¿El fiscal para los nuevos tiempos?

Hoy
miércoles 30 de noviembre el Senado debe votar la propuesta del
Presidente Boric para fiscal Nacional, ello implica ratificar o rechazar
al abogado José Morales. Es público que al Presidente no le gustaba
ninguno de los cinco nombres propuestos por la Corte Suprema, y nominó
Morales solo porque podría ser un candidato viable para conseguir los 33
votos requeridos para su ratificación en el Senado (según sus
cálculos). Sin embargo, ad portas de la votación aún no están claras las
razones por las cuales el Gobierno seleccionó a José Morales, en
desmedro de los otros candidatos, a sabiendas que generaría ruido en el
propio oficialismo. De hecho, fue la pregunta recurrente en la
presentación al Senado el día lunes (pregunta que no tuvo respuesta).

Hay
que decir que Morales es el candidato más votado en la Corte Suprema,
junto a Valencia. En ese sentido, uno podría especular que el Presidente
intenta ratificar la voluntad de los jueces. Sin embargo, también hay
que decir que Morales es el candidato más asociado a la derecha, y no es
otro más que el mismísimo Andrés Chadwick quien ha sido vinculado a la
articulación de votos para su elección. De esta forma, se especula que
el piñerismo está interesado en la elección de Morales, con tal que las
causas de DD.HH. producto del estallido social no lleguen a buen puerto.

Al
candidato del Presidente Boric se le conoce como el “sepulturero”,
porque todas las causas que ha llevado y en las cuales están
involucrados poderosos han terminado sin resultados, o sea llegan “a
morir” a sus manos. De esta forma, Morales tiene un vasto expediente que
marca su tendencia: el caso Cascadas, la colusión de las farmacias (que
terminó con clases de ética a los culpables), el soborno de LAN (que
involucraba al presidente Piñera), el fraude en Carabineros, y en la
forma en que ha tratado la investigación en bodega Kayser, entre otros.
Es con este currículo que no se entiende la nominación del Presidente
Boric. Una cosa es negociar con la derecha y otra muy distinta es
entregar oreja y rabo, y ceder a sus intereses, aunque sean muy
contrarios a los propios y nuestras convicciones.

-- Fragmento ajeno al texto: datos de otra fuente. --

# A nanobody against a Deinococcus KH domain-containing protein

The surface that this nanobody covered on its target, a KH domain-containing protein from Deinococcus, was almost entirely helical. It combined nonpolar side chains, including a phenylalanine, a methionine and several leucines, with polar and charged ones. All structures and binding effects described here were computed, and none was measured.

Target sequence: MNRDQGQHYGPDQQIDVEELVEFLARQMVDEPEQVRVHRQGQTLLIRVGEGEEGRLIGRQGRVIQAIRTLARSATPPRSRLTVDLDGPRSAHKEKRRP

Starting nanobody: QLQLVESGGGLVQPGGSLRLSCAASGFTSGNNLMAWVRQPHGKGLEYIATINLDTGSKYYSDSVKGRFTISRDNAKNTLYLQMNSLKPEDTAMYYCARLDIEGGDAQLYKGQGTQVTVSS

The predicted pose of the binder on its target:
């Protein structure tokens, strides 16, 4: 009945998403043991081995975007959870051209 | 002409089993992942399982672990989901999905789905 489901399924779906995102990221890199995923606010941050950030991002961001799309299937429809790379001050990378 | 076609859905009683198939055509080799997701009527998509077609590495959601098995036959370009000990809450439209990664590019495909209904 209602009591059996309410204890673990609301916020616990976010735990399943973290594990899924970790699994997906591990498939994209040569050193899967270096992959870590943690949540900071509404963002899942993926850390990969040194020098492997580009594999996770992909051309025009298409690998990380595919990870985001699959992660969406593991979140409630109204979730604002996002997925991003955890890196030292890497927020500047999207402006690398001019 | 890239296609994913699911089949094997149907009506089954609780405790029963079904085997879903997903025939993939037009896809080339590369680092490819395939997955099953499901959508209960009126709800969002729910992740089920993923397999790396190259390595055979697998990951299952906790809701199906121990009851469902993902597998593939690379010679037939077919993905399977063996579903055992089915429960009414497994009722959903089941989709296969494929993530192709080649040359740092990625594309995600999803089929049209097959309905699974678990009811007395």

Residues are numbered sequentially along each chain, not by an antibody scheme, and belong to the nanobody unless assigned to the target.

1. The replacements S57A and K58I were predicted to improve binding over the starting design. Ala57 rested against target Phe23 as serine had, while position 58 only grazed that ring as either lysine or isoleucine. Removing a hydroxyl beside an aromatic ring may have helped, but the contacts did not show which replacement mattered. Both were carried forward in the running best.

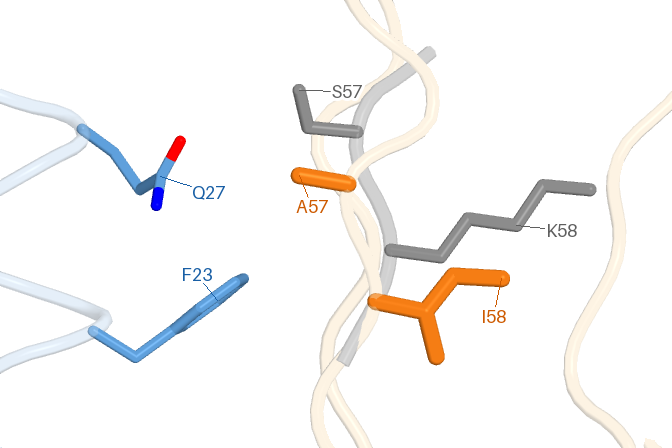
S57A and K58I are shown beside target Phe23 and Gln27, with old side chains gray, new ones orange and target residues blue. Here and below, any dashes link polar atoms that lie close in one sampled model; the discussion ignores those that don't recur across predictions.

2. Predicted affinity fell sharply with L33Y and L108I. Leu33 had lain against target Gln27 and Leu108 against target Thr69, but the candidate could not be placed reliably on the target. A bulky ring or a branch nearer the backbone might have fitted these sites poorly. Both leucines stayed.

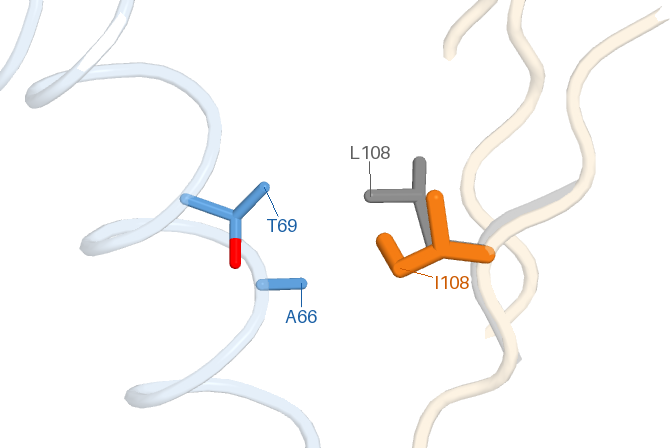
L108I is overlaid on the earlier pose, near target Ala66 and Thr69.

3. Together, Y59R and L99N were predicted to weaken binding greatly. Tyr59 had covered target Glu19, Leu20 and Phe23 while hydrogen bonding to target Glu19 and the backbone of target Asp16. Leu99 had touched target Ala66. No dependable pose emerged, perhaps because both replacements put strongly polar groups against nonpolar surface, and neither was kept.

A situaciones menos
contradictorias el mismo Boric le llamaba gobernar con la derecha.

Alguien
me podrá decir que el Presidente no se puede dar el lujo de perder esta
votación y de paso comprometer la aprobación de las reformas claves
para su Gobierno, pero los simbolismos y gestos son importantes y el
nombramiento de Morales a simple vista es a lo menos contradictorio. El
Presidente les pide a los senadores oficialistas cuadrarse con el
Gobierno, pero hasta ahora no ha dado razones fundadas, excepto el
conteo de votos. Por otro lado, los parlamentarios con dudas o
decididamente en contra de Morales plantean que la propuesta es
contraria a sus principios ideológicos, en contra de sus convicciones.
No solo es el candidato de Piñera, sino además ha tenido un
comportamiento displicente en torno al atropello de los derechos humanos
durante la revuelta social. Muchos plantean que las causas tenderán a
la impunidad con este fiscal nacional. A ello se suman los
cuestionamientos sobre las pocas garantías que da su currículo en torno a
delitos de cuello y corbata, colusión o corrupción.

Si
a Boric no le gustaba ninguno de los candidatos, ¿era muy malo proponer
un nombre que no concitara apoyos de 2/3 pero que representara nuestro
ideario? La Constitución señala que en caso de que la propuesta del
Presidente no cuente con la aprobación de dos tercios del Senado, la
Corte Suprema debe escoger un nuevo nombre para completar la quina,
reemplazando el nombre del rechazado. Con ese resultado, el Presidente
podría apoyar una candidatura no tan comprometida con la derecha, pero
que logre concitar apoyos mayoritarios, dando garantías a todos los
sectores (y no solo a los poderosos).